There is still a tendency to view occupational diseases and illness as being a thing of the past, mainly related to industries such as mining and heavy engineering. The reality is very different. Despite huge advancements in technology and changes in the labour market the editor of International Journal of Occupational and Environmental Health has claimed ‘never in history has there been so much occupational disease as exists in the world today’.

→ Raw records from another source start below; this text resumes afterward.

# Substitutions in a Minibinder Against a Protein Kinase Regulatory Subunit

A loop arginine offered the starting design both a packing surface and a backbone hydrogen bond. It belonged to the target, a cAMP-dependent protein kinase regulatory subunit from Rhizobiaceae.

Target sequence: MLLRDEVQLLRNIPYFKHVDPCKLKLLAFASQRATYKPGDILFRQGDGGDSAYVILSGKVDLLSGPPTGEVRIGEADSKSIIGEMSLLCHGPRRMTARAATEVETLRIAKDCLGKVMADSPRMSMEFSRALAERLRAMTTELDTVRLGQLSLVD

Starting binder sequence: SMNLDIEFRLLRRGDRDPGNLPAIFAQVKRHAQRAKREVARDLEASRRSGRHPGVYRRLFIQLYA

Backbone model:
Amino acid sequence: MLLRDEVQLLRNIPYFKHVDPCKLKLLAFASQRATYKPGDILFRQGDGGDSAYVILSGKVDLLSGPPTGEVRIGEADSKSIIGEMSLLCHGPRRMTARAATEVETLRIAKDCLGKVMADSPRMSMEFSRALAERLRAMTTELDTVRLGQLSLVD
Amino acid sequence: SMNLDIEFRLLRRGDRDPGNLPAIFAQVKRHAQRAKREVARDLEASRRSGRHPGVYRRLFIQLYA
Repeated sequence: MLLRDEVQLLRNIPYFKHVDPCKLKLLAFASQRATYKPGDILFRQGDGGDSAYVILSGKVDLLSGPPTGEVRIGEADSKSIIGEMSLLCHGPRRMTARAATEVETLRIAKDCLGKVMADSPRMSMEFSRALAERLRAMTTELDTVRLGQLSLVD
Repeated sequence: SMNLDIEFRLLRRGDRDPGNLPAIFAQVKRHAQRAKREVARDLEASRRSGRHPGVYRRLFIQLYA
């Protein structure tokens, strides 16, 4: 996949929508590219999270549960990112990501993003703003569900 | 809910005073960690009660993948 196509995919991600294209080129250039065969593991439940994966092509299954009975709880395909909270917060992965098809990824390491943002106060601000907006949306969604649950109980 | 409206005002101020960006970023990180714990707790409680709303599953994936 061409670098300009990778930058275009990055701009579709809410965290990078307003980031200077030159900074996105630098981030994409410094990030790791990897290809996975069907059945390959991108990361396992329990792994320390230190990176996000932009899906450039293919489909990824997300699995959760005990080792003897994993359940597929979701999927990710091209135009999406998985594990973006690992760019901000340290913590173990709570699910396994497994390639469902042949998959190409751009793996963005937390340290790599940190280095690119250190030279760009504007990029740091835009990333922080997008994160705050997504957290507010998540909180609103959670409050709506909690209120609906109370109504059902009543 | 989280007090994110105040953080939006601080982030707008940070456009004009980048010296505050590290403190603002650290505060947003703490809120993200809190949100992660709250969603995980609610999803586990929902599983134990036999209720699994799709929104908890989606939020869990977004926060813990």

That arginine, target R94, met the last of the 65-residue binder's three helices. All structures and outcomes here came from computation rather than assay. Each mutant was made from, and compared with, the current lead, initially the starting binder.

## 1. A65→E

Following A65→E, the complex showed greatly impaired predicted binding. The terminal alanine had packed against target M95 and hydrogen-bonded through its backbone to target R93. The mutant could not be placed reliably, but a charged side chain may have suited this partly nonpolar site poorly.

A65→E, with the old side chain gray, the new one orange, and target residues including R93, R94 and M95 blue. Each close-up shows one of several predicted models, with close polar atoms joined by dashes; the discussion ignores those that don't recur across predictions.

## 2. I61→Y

So the next question is; what can be done to manage these risks.  Thankfully the answer is often quite simple and you should look at all of some of the following;

  • Hearing tests (audiometry) for workers exposed to high levels of noise (we can provide this service if required)
  • Health surveillance using questionnaires (we can provide these under your Safety~net membership to cover the potential for skin disorders and respiratory problems)
  • Lung function tests for workers using respiratory sensitisers / irritants or exposed to high levels of dusts or similar

Whilst on this subject you should also review your provision of protective equipment and take another look to make sure that it is being used consistently and effectively; check gloves for holes in fingertips by blowing them up and checking for leaks and check masks for fit using fit test equipment and simple observational tests such as looking for signs of dust ingress on the sides of the nose and mouth.

Remember; Issuing our health questionnaires is free, quick and easy.  Just call us to receive a copy and you’ll already be on the way to addressing this risk.

Fire Safety: Government fails to keep its house in order

You may well have read of the recent embarrassment for the government when the very office which is responsible for fire safety failed its own inspection.  The Communities and Local Government building, Eland House, was served with an enforcement notice for a string of failings which were summarised as a lack of understanding of the terms ‘competence’ and ‘responsible persons’ when it came to fire safety in its premises. This came after the 2009 fire at the Fire Service College in Gloucestershire resulting in over £1 million of damage where no fire risk assessment had been completed.

To cap this, the latest news is that another four premises have also failed their inspections with more failures expected to follow suit.  This is four years after the introduction of the Fire Safety Reform Order and begs the question does the government takes its own regulations seriously.  A source of malcontent amongst those of us working outside the public sector is the immunity given to all crown premises and all crown employees when the fines imposed for the private sector can be alarmingly high.  You only need to go back a few months to see the case against retail giant New Look ending with an eye watering £400,000 (reported in our December News Release).

Perhaps it’s time for the public servants to enjoy the same level of accountability as the rest of us, when the bodies responsible for the enforcement of the regulations fail to put their own house in order something needs and to done and as the old adage says “there is no change in behaviour without consequence”.